Unlike Transparent, the new Amazon series starring Jeffrey Tambor as a trans woman, director Michael Parva decided to cast a real trans woman in the role of Chris. At the most basic level, Antoinette Thornes relates to Chris because of their shared identity as trans women. Everyone, however, can relate to Chris on some level, according to the actress.
"When you watch her, I believe that you can understand the choice that she makes," Thornes explains. "You may not agree with them, but you can still understand why she would choose to do it the way that she did." Regardless of sexual identity or orientation, many dream of the ideal nuclear family. Chris found that with Tony and his children, but "the longer it takes to tell somebody, the harder it becomes to tell somebody." She doesn't conceal her past for any malicious reasons, rather it's because she fears losing what she's gained.
For Thornes, she felt like this was a play she had to do. First, because plays like this are culturally important. "The more people hear about this, the more normative it becomes, and the less likely there is going to be violence," she explains. Even more important than that, she says the play serves as an invaluable educational tool from which audiences can all benefit. After all, "The more you know, the less you hate," Thornes says.
The play's message seems to be that dishonesty by omission has a price. Ultimately, "people fear what they don't understand. It's human nature," Thornes says. "First, you fear it, then you laugh at it, then you accept it. Drawing on timely parallels, she continues: "Think about this, the '60s. They were horrible for black people. It was just, 'We've got to kill it. We've got to kill them. We can't have them getting uppity and talking. We have to kill them.' Then there were the '70s and, all of a sudden, now we have more black people in the mainstream as long as we can keep them as a comic figure--that way we can laugh at them to make ourselves feel more comfortable. Then, we get to the acceptance."

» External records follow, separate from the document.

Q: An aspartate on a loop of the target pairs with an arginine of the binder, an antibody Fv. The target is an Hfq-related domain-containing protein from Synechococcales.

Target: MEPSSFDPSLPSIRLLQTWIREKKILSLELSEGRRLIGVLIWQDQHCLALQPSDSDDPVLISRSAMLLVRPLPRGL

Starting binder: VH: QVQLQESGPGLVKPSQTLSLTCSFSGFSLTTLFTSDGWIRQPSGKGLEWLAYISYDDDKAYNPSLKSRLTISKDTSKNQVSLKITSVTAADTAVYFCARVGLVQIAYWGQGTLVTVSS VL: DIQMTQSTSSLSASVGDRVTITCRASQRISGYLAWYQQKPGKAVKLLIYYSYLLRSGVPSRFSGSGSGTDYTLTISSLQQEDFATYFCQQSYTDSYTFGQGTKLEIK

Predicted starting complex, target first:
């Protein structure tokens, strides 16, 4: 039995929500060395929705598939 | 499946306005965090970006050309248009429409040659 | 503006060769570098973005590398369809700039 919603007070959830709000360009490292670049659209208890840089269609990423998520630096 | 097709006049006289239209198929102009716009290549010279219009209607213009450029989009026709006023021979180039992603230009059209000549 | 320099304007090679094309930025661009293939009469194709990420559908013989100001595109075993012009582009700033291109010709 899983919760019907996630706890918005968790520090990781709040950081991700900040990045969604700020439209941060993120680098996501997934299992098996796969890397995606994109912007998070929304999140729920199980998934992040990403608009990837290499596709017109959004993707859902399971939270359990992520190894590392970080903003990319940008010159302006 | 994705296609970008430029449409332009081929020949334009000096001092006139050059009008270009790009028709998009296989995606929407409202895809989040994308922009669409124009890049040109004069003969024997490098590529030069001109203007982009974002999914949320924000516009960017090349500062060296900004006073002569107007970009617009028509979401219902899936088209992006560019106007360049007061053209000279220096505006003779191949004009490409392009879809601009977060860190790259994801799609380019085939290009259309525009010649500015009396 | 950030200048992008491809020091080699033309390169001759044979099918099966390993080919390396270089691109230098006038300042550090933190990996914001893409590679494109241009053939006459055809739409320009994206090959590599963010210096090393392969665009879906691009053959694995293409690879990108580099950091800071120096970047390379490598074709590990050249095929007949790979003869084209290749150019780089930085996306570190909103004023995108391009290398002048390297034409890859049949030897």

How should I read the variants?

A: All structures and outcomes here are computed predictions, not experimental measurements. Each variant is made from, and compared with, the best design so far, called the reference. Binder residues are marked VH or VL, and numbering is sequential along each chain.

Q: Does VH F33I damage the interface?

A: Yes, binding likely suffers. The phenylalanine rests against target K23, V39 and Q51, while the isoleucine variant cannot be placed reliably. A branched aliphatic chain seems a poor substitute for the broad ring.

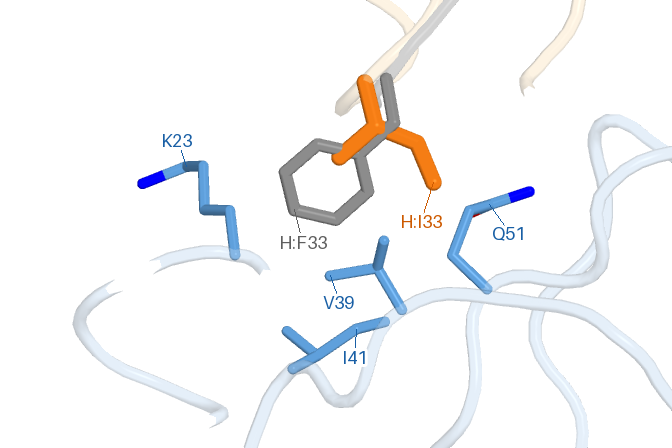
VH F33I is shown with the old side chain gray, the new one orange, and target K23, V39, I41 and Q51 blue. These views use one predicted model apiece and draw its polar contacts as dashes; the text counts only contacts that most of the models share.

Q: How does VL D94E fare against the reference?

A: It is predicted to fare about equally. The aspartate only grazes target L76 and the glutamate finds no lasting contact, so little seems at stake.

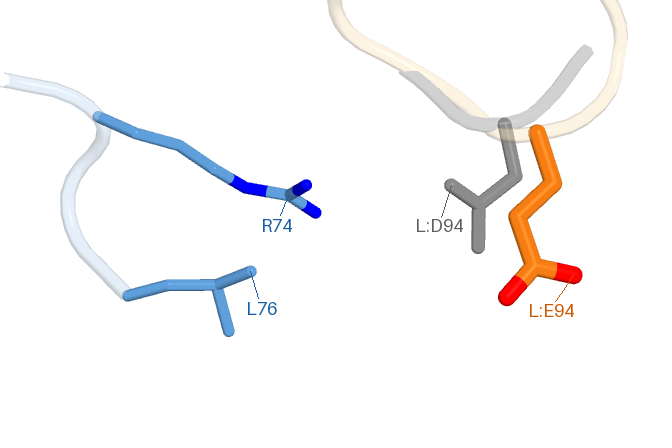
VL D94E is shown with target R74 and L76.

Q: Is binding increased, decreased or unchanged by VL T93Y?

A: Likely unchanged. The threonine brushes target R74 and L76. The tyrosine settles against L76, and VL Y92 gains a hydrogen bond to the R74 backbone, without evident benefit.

Yet, when it comes to the topic of transitioning, Thornes takes it in stride. She doesn't downplay that it is and has been hard for her and others, but she isn't afraid to say that she feels that she has been lucky when it comes to her personal experiences with transitioning. "Friends come up to me and they say, 'God, I can't imagine the things that you've been through.' I'm like, 'Please, everyone has had their hard times.' There are young kids in West Africa dealing with Ebola. Our kids in Detroit right now are dealing with severe poverty. There are so many things out there right now that are worse than what I'm dealing with," she says. "The thing that makes me lucky is that I was able to transition more smoothly. My appearance is that, that when I walk down the street, people just think of me as a girl. They don't see that transgender, so they don't judge me."
However, hailing from a small town, she has faced her own difficult experiences too. "I remember people running me off the road, people throwing bricks in my window, getting beat up, and getting yanked out of my car and getting thrown on the street and beat up," she explains. "Once I fully transitioned, it was much harder for people to be able to tell. And I moved to a new town. Nobody knew who I was, and I was able to live as a woman without any reprisals."
Despite this, she has deep empathy for others who have it harder than her. "The girls that actually have to deal with that on a daily basis, that cannot get away with just being girls, when people see them on the street they go, 'That's a man!'--they're not men, they are women--but they still haven't got to that point yet where they are undetectable," she says. "Their lives are much more difficult. They are the ones that I would be doing this play for."
On a Stool at the End of a Barcontinues its run at 59E59 Theaters, New York City, through Dec. 14.